PC leader's behaviour raises alarm

March 21st, 2008

here must be something eerily – even horrifyingly – familiar to Ontario Progressive Conservatives in their leader’s behaviour this weekend in London.
In last year’s election, in which he hugely underachieved, there was for the first time a fixed date. For John Tory, there were no surprises. He knew when the buses rolled. His strong suit, by all accounts, was the organization he’d learned in the backrooms and corporate suites. And still his campaign was, by his own acknowledgement, a four-alarm organizational disaster.
Over and over this weekend, Tory insisted he’d learned from that shambles, that preparedness, planning, clarity were his new watchwords. And what happens the first time he gets to prove it?
On Saturday, at the leadership review required after his loss to Premier Dalton McGuinty, Tory won the backing of 66.9 per cent of the 1,308 members who voted.

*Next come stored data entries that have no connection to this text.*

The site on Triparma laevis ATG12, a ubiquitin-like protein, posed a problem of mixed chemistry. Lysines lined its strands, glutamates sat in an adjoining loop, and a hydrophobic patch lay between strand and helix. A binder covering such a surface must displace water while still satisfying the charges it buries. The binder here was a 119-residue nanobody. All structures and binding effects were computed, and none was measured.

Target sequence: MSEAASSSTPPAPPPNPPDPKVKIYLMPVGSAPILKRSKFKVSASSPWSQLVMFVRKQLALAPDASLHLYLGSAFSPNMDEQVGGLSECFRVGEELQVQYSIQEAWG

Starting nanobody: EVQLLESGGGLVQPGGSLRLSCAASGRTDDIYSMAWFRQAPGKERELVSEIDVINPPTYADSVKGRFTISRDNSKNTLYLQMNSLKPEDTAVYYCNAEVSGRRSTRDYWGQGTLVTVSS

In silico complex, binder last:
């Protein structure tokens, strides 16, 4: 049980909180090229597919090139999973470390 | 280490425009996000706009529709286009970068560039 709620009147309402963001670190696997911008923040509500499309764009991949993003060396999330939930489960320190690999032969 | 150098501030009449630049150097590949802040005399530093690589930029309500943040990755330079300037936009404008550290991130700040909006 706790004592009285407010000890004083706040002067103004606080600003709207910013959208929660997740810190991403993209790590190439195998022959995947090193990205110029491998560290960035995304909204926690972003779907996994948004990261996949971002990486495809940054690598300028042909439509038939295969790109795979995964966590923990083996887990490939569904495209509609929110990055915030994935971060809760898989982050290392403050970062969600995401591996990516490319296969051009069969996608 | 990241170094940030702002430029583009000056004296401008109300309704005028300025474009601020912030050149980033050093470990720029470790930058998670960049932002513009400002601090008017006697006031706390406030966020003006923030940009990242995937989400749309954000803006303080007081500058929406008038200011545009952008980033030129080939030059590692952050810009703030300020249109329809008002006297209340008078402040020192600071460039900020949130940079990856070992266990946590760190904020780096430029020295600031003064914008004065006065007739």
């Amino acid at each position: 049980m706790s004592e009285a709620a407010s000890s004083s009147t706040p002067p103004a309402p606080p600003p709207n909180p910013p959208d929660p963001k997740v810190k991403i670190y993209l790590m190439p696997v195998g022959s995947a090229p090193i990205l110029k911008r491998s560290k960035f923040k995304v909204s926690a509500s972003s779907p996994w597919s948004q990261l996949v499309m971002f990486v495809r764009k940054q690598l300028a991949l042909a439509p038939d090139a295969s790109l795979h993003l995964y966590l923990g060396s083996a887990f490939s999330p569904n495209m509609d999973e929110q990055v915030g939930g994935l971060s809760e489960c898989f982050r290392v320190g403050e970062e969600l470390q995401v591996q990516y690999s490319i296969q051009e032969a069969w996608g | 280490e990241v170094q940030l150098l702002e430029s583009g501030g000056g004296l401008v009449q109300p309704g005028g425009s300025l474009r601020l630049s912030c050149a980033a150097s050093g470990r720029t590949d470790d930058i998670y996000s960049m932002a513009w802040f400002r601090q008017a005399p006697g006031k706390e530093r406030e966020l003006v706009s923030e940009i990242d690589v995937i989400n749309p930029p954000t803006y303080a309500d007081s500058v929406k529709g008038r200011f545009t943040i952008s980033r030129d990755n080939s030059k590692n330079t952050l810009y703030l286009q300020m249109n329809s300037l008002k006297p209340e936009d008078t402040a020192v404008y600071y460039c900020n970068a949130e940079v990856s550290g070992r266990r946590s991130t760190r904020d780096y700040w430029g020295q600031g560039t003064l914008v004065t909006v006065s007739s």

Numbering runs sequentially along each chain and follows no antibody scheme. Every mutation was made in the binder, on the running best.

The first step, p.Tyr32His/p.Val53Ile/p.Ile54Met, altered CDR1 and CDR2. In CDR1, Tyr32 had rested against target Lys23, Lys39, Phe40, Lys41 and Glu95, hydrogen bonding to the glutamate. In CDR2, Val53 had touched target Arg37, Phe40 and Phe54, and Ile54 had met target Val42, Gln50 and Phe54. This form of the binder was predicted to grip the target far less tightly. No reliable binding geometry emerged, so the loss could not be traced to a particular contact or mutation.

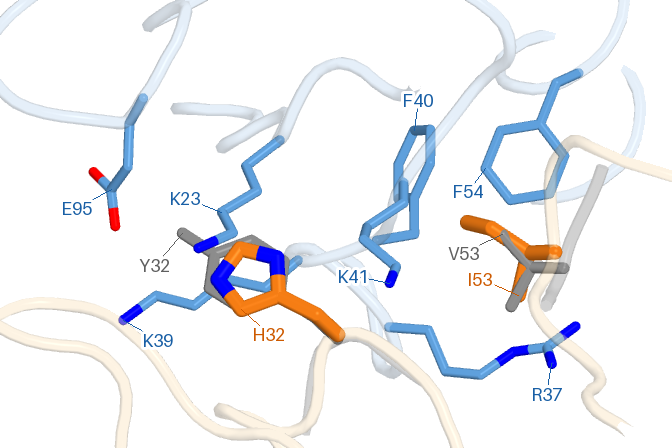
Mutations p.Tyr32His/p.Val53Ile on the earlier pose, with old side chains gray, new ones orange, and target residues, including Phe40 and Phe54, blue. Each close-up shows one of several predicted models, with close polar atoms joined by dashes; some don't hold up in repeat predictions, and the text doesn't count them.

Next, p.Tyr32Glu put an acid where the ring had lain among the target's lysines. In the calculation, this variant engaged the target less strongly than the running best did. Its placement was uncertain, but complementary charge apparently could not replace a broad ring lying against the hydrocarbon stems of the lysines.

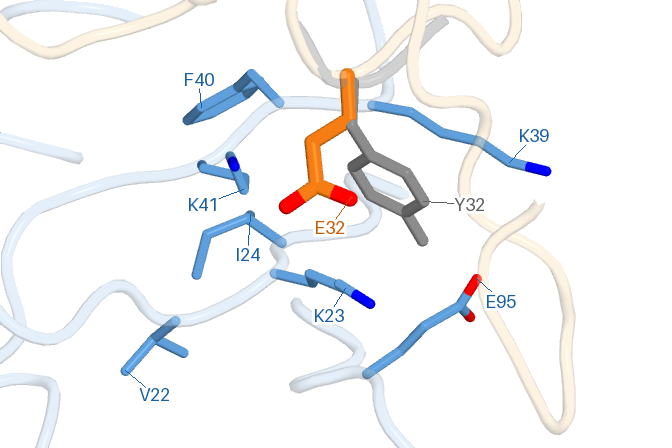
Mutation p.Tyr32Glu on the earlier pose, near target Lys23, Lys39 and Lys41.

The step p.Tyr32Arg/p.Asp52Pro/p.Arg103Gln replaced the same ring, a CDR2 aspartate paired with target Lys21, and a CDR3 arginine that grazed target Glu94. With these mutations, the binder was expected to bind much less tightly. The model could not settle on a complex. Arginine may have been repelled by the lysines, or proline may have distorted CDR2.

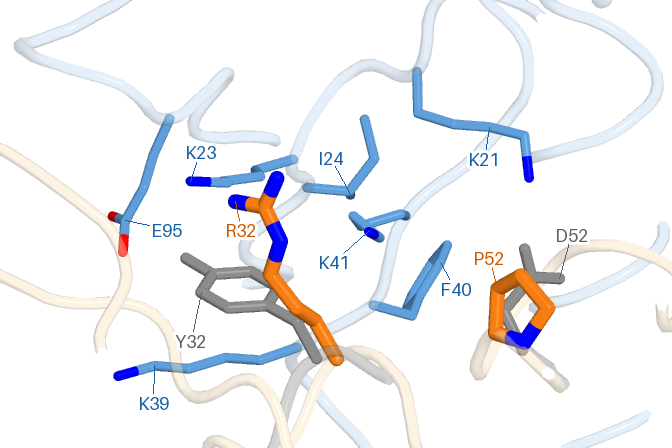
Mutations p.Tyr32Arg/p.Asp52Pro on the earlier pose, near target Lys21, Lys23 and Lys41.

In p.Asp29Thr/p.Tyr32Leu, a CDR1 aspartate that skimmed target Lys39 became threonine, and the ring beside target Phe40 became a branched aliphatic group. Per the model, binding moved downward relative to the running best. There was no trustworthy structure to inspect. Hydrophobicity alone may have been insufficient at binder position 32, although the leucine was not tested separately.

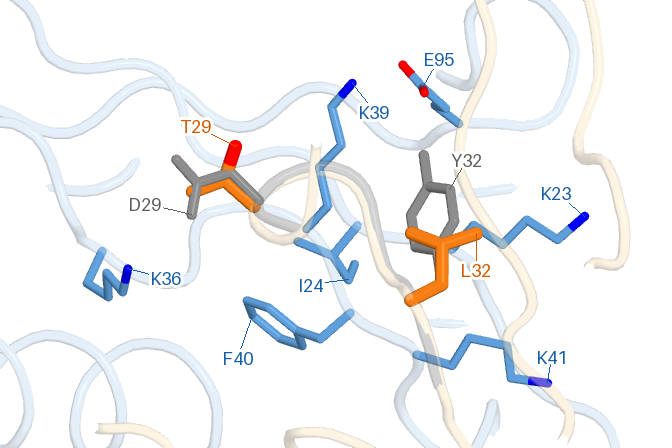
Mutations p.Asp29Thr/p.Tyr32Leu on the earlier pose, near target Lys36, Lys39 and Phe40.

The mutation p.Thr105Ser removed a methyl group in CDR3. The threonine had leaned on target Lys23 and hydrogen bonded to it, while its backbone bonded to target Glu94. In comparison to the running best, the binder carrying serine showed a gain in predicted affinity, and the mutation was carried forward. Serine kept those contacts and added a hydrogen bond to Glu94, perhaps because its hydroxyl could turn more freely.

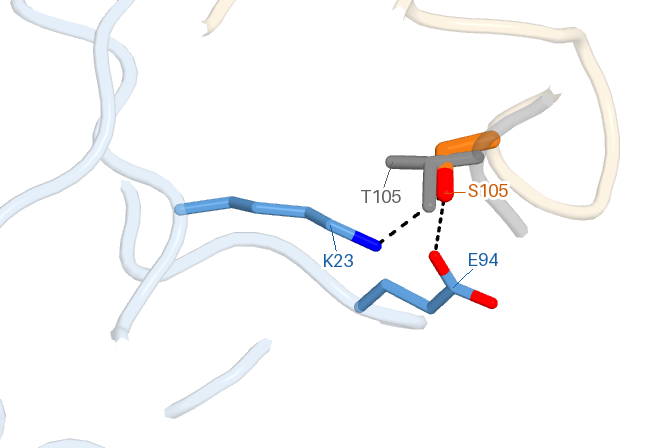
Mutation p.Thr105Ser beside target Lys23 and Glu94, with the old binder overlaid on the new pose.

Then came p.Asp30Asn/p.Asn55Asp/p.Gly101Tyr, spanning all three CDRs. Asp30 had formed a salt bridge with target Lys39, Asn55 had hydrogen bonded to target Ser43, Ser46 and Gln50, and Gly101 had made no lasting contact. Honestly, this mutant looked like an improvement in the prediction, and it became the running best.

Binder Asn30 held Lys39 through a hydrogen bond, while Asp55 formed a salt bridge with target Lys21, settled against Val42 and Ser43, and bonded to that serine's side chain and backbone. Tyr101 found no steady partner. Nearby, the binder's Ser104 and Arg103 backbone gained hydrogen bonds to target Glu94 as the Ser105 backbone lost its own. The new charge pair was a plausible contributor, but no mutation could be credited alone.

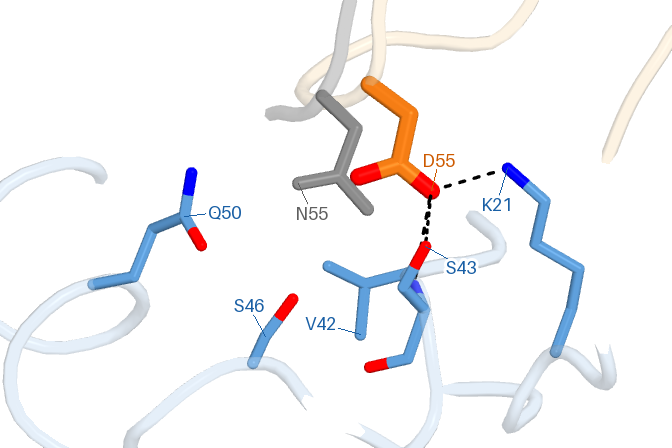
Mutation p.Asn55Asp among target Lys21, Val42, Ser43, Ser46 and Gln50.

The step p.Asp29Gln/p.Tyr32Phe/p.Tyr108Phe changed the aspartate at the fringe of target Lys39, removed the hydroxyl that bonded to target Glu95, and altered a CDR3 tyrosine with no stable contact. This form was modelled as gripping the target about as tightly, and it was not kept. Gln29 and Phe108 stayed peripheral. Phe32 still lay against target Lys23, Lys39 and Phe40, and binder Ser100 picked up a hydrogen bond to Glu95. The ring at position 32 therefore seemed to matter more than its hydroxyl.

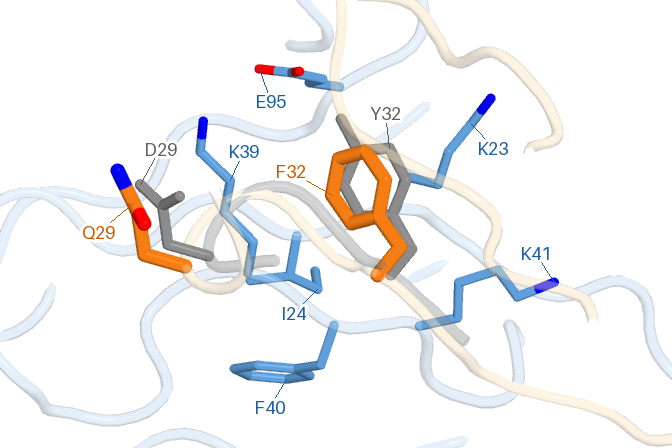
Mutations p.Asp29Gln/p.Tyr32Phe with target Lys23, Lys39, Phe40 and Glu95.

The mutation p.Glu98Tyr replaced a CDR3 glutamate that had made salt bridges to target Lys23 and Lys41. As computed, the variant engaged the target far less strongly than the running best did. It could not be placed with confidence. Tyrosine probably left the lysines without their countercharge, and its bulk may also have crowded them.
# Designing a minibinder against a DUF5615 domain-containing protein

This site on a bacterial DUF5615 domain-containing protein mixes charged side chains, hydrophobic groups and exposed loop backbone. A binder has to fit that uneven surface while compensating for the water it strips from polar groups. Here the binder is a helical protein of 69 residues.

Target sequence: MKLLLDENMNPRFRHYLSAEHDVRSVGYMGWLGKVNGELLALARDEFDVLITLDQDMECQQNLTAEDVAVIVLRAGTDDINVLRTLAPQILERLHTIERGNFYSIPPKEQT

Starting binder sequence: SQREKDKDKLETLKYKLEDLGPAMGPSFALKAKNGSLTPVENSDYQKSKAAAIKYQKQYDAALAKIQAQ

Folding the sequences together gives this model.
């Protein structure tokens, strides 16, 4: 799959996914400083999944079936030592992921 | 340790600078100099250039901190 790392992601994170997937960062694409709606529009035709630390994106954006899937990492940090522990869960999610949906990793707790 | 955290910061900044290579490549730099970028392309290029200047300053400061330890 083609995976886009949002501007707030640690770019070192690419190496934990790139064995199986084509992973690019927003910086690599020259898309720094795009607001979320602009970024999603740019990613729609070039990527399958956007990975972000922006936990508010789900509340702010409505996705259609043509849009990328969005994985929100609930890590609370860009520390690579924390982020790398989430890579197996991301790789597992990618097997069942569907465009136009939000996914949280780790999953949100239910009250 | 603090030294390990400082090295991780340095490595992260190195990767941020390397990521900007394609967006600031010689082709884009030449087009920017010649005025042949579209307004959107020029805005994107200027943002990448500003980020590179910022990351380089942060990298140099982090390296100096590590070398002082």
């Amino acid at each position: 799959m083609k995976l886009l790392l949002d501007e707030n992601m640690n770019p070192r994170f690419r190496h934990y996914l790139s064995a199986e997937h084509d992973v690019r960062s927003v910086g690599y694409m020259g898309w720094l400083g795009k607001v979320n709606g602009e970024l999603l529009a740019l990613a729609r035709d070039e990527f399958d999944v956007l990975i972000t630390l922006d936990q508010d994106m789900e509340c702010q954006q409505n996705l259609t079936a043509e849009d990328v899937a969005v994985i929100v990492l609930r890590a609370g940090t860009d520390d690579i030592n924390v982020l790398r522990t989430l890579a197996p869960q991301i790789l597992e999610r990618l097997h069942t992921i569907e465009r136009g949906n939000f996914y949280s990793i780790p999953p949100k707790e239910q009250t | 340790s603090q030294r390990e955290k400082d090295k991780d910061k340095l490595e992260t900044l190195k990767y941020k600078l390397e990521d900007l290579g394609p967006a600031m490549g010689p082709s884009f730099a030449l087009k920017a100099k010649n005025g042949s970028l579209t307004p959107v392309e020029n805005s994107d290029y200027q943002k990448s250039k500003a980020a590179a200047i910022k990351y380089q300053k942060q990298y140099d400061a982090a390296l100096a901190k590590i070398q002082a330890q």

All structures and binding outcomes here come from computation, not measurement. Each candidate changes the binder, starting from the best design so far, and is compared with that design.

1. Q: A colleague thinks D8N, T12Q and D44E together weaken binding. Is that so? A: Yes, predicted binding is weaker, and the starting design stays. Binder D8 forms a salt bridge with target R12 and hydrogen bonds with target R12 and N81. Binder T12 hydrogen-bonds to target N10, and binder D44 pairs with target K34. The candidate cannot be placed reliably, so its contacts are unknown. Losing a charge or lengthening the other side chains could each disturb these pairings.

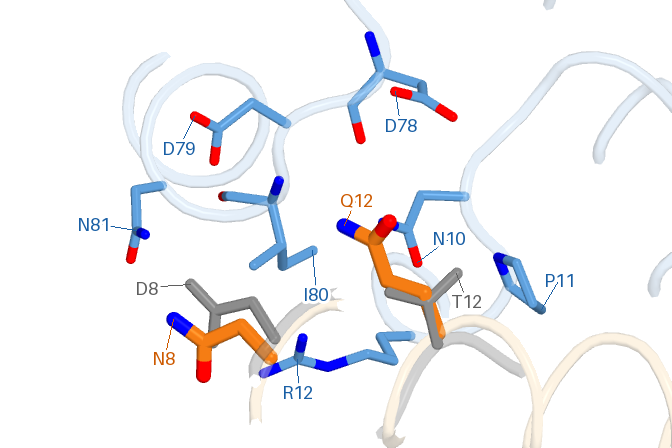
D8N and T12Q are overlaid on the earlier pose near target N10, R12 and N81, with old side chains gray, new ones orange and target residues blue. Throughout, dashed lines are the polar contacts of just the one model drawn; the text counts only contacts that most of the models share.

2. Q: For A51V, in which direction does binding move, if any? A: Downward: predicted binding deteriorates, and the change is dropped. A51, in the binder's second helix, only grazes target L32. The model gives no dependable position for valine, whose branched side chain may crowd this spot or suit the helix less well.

Astonishingly, when all reasonable expectation was that he would have prepared himself for any outcome and determined in his mind the support he needed to stay, Tory didn’t know what to make of it.
This despite the fact the support he received is the most famous reference point in the history of leadership reviews in Canada, spot on the infamous Joe Clark Threshold.
It was the 66.9 per cent that the former prime minister decided was not good enough to sustain his leadership of the federal party in 1983.
The easy calls are what to do if you get a lot or a little. Tory fell in that teeter-totter zone from which his decision could fairly have gone either way.
Still, one would have thought the first question he and his advisers had asked and answered was what to do if he got the Clark number.
Instead, looking shocked and dispirited, Tory said he needed time to think it over, left the convention hall and appeared headed, so far as his leadership went, for the exit.